**Task goal:**
Each line of the entries below that includes "residues" belongs in your answer.

Items listed in a dataset:
◆ ◆ ◆ ◆ ◆
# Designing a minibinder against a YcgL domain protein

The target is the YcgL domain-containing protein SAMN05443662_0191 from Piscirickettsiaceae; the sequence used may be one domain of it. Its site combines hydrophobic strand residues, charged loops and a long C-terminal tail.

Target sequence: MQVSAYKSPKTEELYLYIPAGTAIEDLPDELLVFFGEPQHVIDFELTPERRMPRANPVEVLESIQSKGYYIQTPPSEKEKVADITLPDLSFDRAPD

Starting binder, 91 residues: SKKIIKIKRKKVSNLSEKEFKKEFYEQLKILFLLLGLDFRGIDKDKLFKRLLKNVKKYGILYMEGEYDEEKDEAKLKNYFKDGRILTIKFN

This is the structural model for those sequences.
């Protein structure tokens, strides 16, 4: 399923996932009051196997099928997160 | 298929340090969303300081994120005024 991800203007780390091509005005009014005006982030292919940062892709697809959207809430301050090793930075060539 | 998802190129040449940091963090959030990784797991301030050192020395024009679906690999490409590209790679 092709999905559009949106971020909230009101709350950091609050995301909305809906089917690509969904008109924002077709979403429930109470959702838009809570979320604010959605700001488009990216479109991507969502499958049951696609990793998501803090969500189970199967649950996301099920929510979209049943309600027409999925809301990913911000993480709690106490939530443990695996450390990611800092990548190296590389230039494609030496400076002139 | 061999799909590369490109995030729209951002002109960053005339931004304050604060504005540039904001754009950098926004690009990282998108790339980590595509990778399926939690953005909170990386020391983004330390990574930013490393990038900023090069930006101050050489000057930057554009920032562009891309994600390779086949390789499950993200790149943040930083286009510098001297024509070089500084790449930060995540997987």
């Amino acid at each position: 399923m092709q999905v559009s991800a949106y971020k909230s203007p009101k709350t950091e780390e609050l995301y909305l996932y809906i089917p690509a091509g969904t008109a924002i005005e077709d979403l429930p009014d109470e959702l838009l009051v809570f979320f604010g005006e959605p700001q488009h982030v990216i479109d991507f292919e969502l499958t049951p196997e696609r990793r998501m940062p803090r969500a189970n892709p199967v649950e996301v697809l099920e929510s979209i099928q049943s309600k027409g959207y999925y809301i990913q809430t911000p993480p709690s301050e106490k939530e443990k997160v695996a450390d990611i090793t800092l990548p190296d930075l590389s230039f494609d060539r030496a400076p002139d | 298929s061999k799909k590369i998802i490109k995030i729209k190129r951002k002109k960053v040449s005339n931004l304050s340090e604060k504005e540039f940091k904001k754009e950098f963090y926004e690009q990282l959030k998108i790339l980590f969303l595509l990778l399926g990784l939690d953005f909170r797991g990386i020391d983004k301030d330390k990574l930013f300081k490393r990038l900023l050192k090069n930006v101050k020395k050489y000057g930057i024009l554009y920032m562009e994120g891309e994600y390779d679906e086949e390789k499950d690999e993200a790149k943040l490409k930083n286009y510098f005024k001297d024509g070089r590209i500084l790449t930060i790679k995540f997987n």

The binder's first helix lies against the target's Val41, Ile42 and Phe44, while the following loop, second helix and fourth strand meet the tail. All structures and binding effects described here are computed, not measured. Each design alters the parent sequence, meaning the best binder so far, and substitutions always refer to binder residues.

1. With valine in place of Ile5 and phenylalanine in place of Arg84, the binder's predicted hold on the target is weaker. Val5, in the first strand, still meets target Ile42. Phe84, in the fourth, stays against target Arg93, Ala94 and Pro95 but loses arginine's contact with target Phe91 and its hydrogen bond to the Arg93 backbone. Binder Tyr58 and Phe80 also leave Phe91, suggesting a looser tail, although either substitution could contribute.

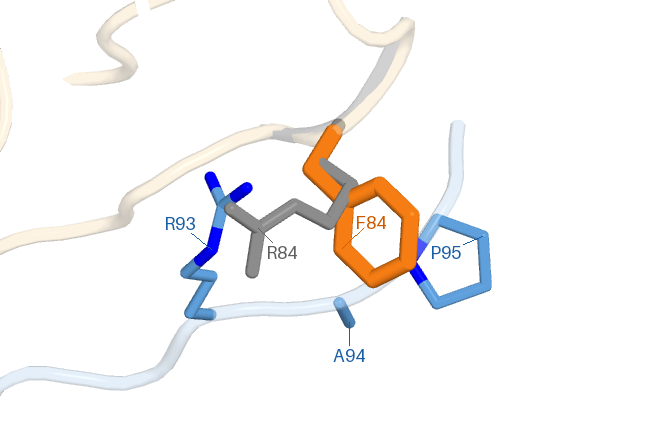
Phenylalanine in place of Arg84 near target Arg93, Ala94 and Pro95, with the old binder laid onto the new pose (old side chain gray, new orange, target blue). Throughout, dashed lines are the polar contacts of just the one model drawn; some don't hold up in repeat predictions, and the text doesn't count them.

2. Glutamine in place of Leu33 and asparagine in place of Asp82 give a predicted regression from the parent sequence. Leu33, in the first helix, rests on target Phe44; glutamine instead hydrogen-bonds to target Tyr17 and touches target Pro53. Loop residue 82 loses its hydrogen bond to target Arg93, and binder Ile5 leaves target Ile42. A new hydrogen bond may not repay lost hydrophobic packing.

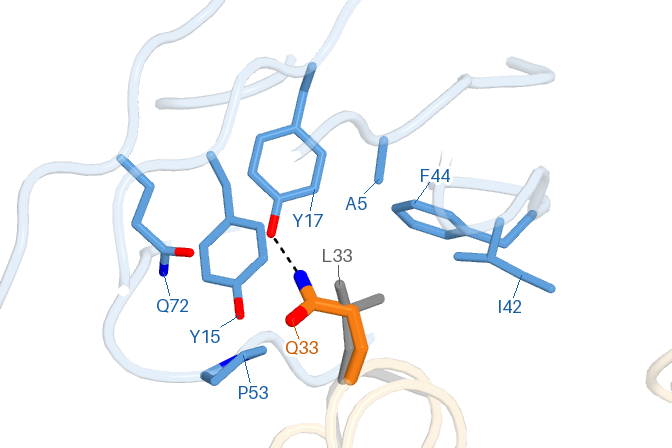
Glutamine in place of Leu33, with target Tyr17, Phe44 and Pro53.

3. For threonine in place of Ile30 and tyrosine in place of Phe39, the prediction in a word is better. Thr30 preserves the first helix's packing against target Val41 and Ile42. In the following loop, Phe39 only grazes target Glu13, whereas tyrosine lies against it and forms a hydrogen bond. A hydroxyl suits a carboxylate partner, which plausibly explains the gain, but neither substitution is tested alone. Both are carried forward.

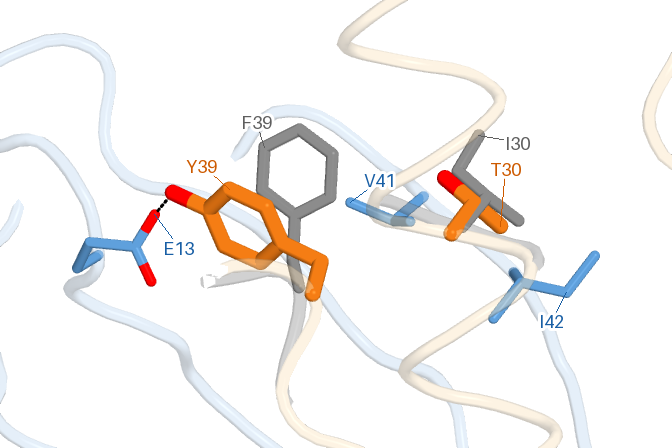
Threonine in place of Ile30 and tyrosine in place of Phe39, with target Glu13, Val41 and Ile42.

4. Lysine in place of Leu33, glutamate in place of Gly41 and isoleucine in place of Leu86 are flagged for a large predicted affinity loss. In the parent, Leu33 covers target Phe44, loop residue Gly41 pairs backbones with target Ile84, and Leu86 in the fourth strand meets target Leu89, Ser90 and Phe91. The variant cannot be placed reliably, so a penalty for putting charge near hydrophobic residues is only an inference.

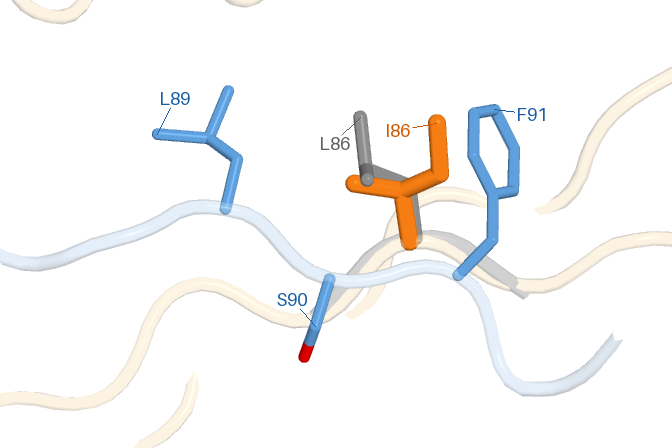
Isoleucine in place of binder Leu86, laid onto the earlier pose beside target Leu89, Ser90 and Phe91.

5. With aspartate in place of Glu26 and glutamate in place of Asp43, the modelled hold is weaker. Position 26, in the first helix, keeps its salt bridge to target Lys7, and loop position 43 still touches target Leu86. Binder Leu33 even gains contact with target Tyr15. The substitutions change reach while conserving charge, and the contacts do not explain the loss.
◆ ◆ ◆ ◆ ◆
**Result:**
The target is the YcgL domain-containing protein SAMN05443662_0191 from Piscirickettsiaceae; the sequence used may be one domain of it. Its site combines hydrophobic strand residues, charged loops and a long C-terminal tail.
Starting binder, 91 residues: SKKIIKIKRKKVSNLSEKEFKKEFYEQLKILFLLLGLDFRGIDKDKLFKRLLKNVKKYGILYMEGEYDEEKDEAKLKNYFKDGRILTIKFN
The binder's first helix lies against the target's Val41, Ile42 and Phe44, while the following loop, second helix and fourth strand meet the tail. All structures and binding effects described here are computed, not measured. Each design alters the parent sequence, meaning the best binder so far, and substitutions always refer to binder residues.
4. Lysine in place of Leu33, glutamate in place of Gly41 and isoleucine in place of Leu86 are flagged for a large predicted affinity loss. In the parent, Leu33 covers target Phe44, loop residue Gly41 pairs backbones with target Ile84, and Leu86 in the fourth strand meets target Leu89, Ser90 and Phe91. The variant cannot be placed reliably, so a penalty for putting charge near hydrophobic residues is only an inference.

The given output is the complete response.